Пожар мог начаться случайно, стоило кому-то уронить сигарету на ковер или пролить пиво на розетку. При таком раскладе тот, кого я видела бегущим, просто потерялся и из-за дыма не мог выбраться в первую минуту. Но что, если дом подожгли намеренно? Кого избрали жертвой? На вечеринке-то были практически все подростки Салема. Может, Бентона на второй этаж заманили специально? Или кто-то злился на Нолана и хотел отомстить?

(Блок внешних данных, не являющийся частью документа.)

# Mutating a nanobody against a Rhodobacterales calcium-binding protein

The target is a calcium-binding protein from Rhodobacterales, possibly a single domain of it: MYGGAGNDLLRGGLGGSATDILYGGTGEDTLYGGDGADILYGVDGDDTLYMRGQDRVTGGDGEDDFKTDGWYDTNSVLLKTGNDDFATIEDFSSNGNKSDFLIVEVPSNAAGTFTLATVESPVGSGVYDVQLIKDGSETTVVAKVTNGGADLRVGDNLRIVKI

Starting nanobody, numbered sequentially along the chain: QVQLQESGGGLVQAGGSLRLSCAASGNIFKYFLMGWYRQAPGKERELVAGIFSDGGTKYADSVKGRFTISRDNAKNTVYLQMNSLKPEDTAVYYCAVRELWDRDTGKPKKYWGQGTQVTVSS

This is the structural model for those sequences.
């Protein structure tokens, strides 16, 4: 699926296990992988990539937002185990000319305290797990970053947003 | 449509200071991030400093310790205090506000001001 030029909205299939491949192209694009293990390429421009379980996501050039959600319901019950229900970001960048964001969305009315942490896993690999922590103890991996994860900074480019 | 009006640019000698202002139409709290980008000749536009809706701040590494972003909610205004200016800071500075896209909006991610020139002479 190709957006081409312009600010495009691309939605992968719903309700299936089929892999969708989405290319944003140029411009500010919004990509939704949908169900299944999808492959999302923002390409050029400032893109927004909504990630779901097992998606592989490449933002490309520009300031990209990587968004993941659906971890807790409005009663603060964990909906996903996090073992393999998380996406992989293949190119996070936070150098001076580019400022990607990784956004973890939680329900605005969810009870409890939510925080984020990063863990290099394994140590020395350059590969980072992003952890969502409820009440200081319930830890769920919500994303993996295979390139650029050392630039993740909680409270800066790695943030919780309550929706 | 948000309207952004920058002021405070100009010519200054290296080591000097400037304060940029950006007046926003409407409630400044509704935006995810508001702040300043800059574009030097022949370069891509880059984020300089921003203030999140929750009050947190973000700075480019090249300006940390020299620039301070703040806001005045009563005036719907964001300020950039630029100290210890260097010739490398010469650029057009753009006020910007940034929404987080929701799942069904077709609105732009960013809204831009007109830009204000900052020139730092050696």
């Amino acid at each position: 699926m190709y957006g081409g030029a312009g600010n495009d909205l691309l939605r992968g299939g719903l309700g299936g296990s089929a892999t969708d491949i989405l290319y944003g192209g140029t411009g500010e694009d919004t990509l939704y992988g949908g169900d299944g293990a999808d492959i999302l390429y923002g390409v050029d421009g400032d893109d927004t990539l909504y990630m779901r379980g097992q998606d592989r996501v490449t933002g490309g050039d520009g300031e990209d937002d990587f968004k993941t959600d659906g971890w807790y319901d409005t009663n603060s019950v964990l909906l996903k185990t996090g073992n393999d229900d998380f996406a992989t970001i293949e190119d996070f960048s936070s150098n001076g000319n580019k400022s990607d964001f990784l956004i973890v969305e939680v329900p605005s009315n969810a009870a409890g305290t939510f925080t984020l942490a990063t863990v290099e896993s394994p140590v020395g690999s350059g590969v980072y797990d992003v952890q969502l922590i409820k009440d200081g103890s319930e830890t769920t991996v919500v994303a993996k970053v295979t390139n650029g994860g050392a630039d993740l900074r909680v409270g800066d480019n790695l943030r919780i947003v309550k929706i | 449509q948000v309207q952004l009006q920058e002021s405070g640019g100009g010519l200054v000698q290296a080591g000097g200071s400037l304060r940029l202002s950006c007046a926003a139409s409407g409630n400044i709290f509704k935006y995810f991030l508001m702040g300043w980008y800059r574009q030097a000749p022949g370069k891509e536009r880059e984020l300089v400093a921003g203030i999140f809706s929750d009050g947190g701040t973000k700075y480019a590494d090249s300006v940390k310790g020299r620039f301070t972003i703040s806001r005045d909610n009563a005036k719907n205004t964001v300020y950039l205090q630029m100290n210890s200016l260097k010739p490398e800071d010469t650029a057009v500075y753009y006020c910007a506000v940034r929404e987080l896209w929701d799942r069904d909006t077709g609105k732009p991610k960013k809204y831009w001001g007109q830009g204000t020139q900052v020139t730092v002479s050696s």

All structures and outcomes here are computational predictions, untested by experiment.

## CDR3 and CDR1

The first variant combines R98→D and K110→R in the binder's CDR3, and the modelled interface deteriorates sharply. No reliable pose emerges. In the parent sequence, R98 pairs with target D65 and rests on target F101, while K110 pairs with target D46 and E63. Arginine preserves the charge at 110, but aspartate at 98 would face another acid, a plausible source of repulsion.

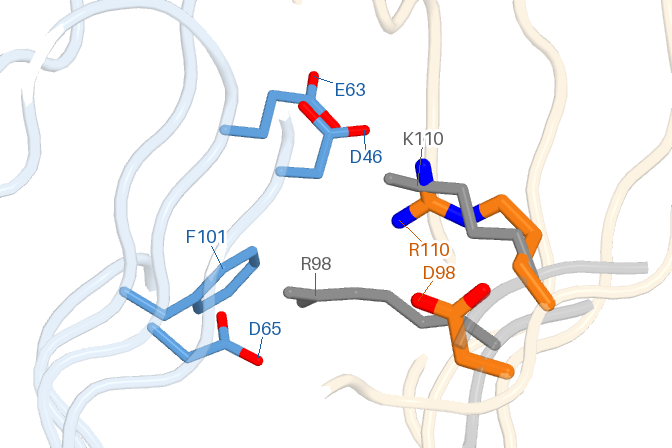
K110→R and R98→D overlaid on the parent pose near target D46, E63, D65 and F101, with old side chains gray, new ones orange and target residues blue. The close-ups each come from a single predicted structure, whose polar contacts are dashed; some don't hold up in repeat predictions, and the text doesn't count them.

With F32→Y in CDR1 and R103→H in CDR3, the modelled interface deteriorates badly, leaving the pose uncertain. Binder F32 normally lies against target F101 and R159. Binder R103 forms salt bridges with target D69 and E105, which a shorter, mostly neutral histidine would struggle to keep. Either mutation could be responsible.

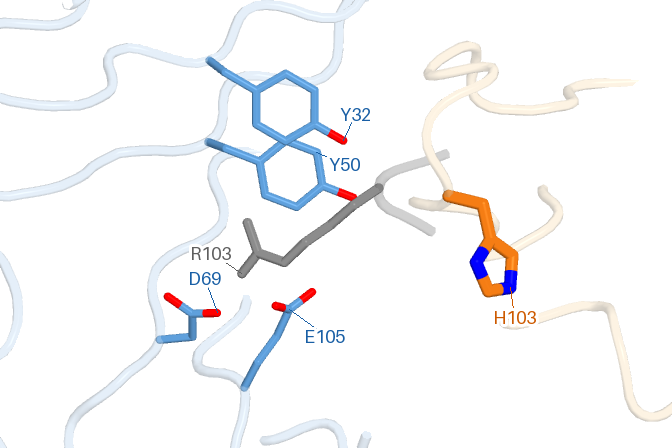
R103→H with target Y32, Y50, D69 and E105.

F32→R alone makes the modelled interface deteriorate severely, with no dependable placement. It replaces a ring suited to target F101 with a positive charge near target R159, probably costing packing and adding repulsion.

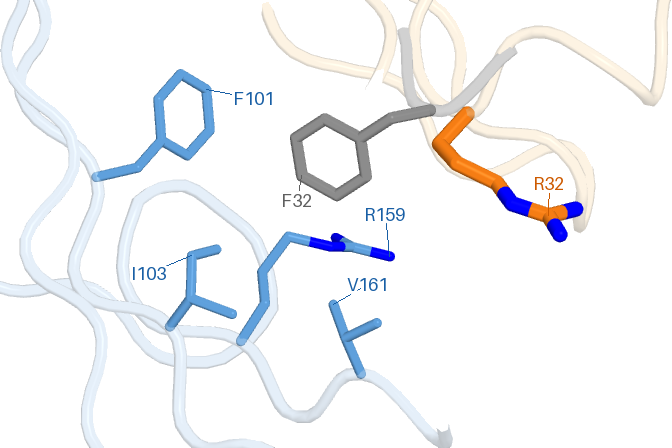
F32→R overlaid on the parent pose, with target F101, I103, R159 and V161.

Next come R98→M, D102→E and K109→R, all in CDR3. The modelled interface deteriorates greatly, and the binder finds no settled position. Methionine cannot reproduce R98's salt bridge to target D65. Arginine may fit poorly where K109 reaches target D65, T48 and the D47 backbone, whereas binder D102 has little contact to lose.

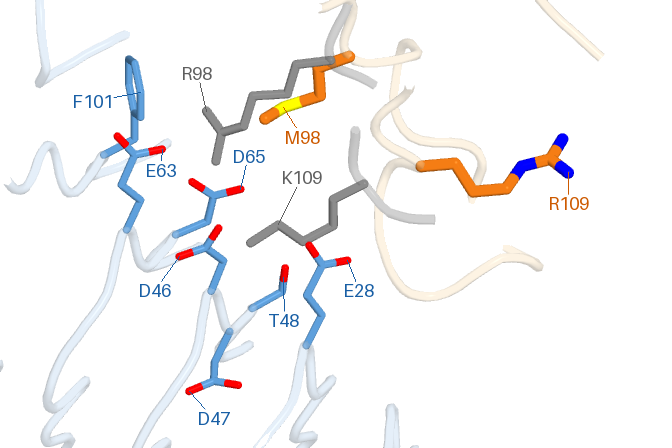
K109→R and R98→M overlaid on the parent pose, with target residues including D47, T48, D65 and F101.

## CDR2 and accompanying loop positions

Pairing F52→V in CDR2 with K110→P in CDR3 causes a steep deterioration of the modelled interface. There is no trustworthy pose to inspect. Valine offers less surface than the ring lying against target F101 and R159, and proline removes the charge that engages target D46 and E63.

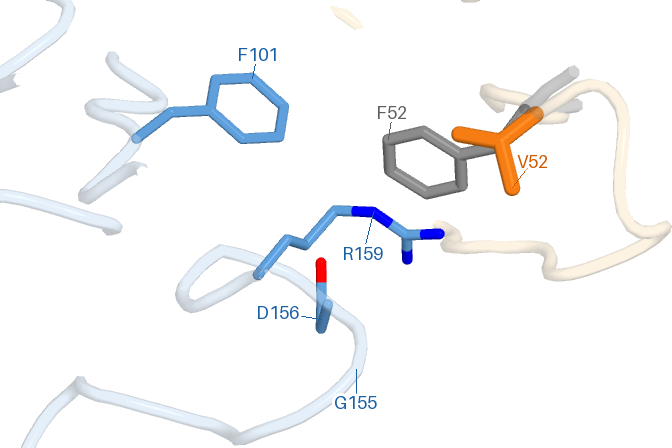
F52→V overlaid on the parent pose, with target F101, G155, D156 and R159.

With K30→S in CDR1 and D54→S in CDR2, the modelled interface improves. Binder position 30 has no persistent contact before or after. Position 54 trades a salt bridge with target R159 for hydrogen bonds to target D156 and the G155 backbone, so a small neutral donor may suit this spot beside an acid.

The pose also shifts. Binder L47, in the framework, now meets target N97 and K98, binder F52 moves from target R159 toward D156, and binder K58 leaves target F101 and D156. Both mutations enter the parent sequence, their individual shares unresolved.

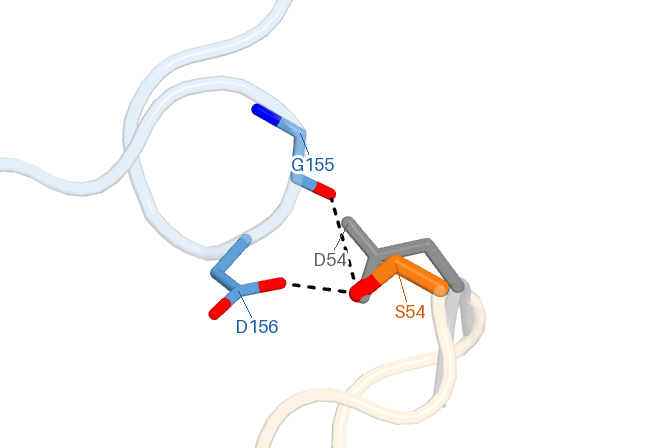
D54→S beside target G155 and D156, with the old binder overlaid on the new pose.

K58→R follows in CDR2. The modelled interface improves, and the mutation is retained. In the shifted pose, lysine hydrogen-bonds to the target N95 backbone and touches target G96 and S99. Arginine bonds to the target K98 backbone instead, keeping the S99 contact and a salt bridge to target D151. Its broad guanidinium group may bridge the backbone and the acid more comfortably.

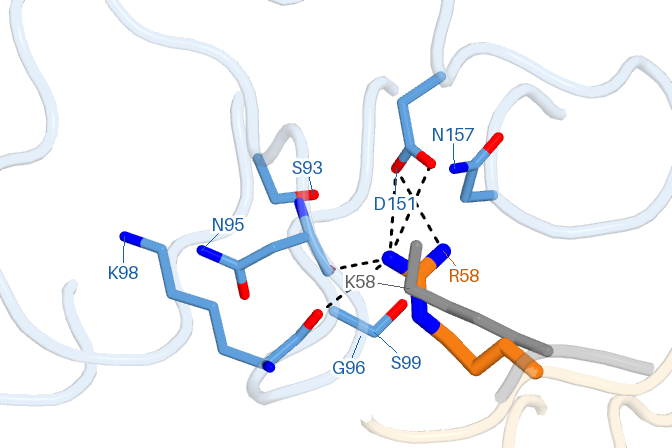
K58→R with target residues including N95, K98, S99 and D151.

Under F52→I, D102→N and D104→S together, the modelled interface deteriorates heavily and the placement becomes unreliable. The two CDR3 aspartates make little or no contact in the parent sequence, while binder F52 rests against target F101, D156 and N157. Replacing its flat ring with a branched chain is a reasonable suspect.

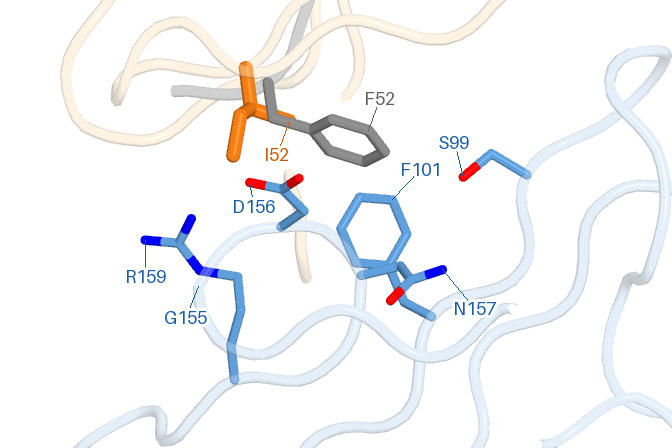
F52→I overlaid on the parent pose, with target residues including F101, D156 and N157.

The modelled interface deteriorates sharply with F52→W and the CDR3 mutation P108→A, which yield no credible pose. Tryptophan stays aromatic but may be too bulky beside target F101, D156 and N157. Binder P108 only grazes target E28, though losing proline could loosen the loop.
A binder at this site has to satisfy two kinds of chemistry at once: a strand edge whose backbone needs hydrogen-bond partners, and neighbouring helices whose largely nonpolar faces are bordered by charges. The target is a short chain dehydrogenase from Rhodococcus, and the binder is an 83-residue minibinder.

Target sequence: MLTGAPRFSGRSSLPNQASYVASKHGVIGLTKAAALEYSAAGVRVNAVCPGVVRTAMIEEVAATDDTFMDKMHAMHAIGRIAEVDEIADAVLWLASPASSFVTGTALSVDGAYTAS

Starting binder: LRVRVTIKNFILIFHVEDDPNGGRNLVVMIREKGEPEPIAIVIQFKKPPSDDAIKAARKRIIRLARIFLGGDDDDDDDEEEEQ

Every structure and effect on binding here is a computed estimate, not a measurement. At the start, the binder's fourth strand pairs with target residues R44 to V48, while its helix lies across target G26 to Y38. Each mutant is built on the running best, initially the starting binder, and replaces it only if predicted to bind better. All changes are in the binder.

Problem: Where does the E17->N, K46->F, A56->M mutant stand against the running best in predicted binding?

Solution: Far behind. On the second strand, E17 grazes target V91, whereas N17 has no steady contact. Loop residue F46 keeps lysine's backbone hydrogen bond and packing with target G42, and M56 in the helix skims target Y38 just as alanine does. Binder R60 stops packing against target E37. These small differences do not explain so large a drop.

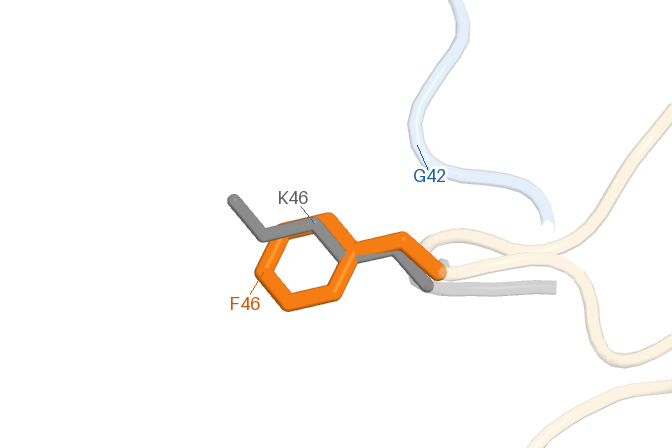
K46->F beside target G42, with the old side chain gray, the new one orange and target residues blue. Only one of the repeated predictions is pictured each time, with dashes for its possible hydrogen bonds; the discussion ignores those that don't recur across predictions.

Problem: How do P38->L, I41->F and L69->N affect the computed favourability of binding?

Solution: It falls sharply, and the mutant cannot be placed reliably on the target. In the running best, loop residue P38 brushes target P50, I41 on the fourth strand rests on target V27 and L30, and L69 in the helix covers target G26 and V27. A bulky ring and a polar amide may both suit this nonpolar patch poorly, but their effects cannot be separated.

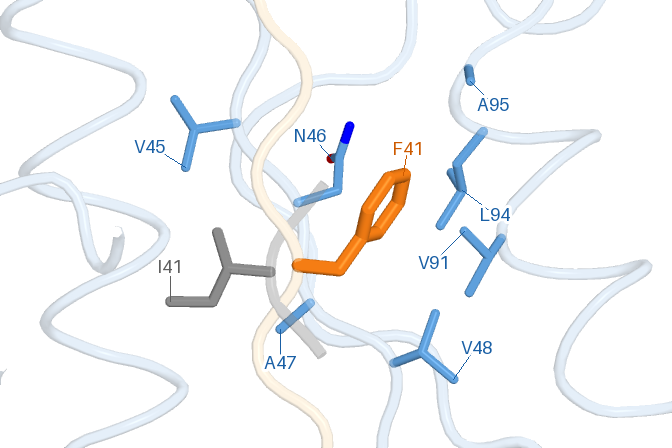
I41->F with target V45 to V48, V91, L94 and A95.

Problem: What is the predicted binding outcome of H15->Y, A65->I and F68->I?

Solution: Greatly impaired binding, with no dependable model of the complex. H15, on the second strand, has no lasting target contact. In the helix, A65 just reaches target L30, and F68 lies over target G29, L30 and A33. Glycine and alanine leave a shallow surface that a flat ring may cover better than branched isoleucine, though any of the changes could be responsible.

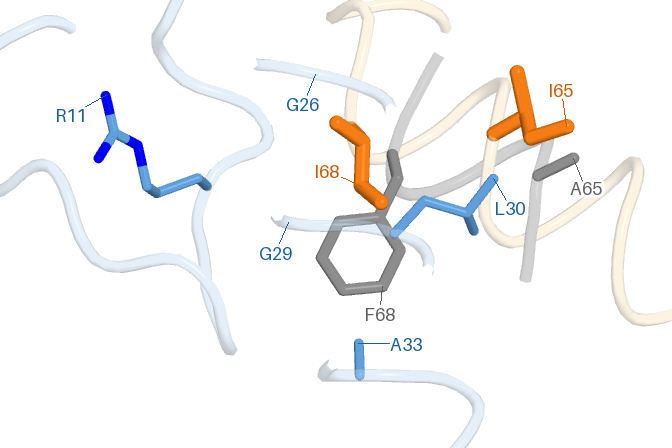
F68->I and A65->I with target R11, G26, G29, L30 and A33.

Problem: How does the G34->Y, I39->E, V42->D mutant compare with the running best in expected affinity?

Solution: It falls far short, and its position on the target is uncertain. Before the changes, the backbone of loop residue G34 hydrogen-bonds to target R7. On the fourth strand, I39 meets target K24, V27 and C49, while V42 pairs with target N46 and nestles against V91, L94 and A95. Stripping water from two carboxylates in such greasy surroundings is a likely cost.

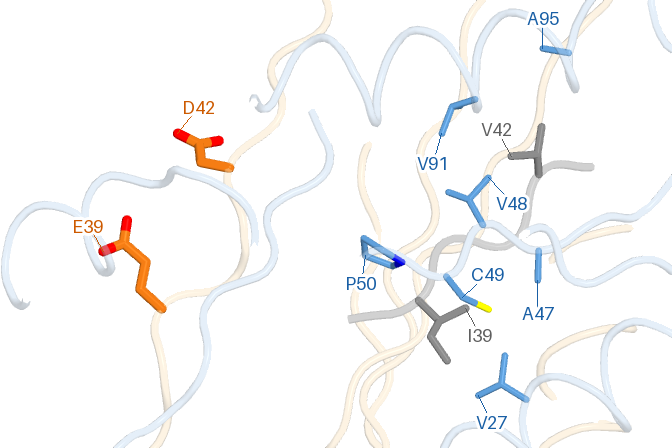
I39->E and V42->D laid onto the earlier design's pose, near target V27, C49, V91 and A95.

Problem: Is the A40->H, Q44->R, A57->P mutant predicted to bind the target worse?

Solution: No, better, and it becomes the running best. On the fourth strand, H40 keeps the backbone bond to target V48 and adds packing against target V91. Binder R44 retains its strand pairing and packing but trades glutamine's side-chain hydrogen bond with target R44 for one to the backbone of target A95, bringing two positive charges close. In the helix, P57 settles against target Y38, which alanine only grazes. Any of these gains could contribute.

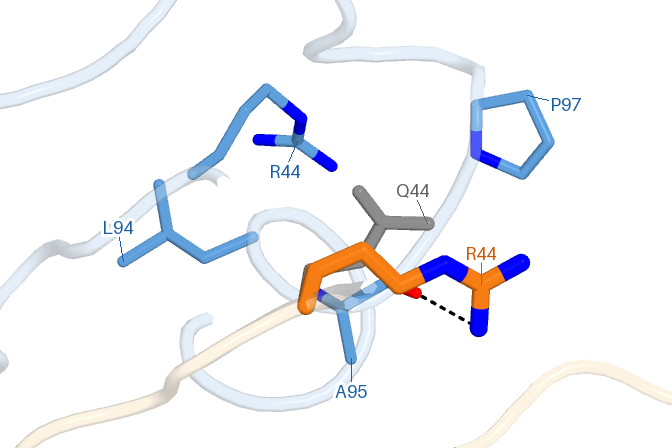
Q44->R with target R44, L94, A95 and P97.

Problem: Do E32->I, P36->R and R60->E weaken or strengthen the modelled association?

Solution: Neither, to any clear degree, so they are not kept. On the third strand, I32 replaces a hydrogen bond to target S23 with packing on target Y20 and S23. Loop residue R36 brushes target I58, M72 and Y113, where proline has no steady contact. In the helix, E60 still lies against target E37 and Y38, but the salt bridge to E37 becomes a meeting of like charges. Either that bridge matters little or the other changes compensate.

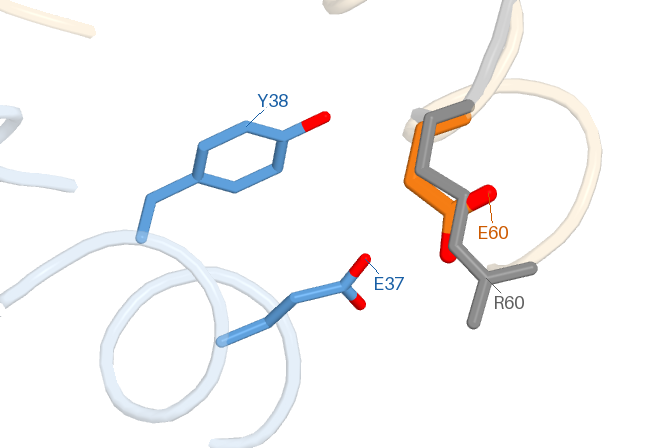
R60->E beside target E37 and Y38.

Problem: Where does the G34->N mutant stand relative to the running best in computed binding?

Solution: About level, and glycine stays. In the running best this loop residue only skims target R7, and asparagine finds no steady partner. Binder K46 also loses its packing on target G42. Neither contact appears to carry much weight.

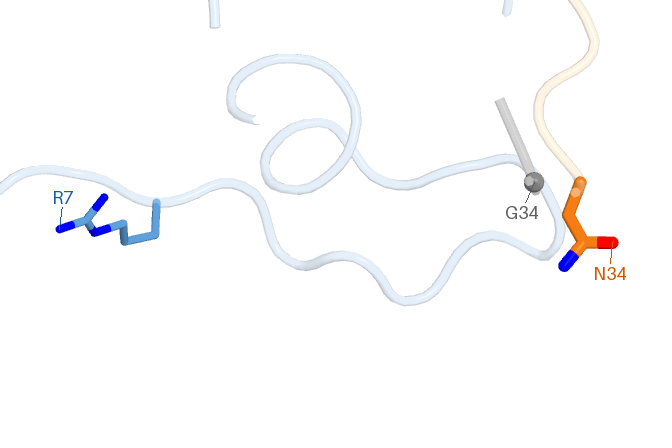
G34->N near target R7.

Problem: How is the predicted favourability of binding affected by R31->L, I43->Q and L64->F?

Арчер сворачивает на парковку полицейского участка, а ответов на вопросы у меня нет. Детектив помогает мне выбраться из салона, и я, вдохнув свежий воздух, морщусь: одежда воняет дымом. Меня заводят в участок: каждый коп, мимо которого я прохожу, поворачивается посмотреть. Каждый морщит нос от запаха. Кто-то прищуривается, безмолвно осуждая меня за якобы содеянное. А у сообразивших, кем является мой отец, от шока глаза на лоб лезут.
Арчер оставляет меня в какой-то комнатушке. Некогда белые стены покрыты пятнами, потертостями и разводами, похожими на кровавые.
Крепкий металлический столик напротив меня щеголяет вмятинами и царапинами, оставленными буйными арестантами. Стул качается на неустойчивых ножках, потолочная лампочка жужжит и мигает, явно корчась в предсмертной агонии. Паника терзает, ворочается в животе спящим львом, который старается игнорировать назойливую муху в виде моей самоуспокоительной мантры.
Я понимаю, что попала в комнату для допросов: словно для пущей убедительности, верхняя половина дальней стены покрыта мутным зеркалом. Я гадаю, сколько людей стоят с другой стороны, наблюдают, обсуждают, решают мою участь, не дав мне ни малейшего шанса защититься.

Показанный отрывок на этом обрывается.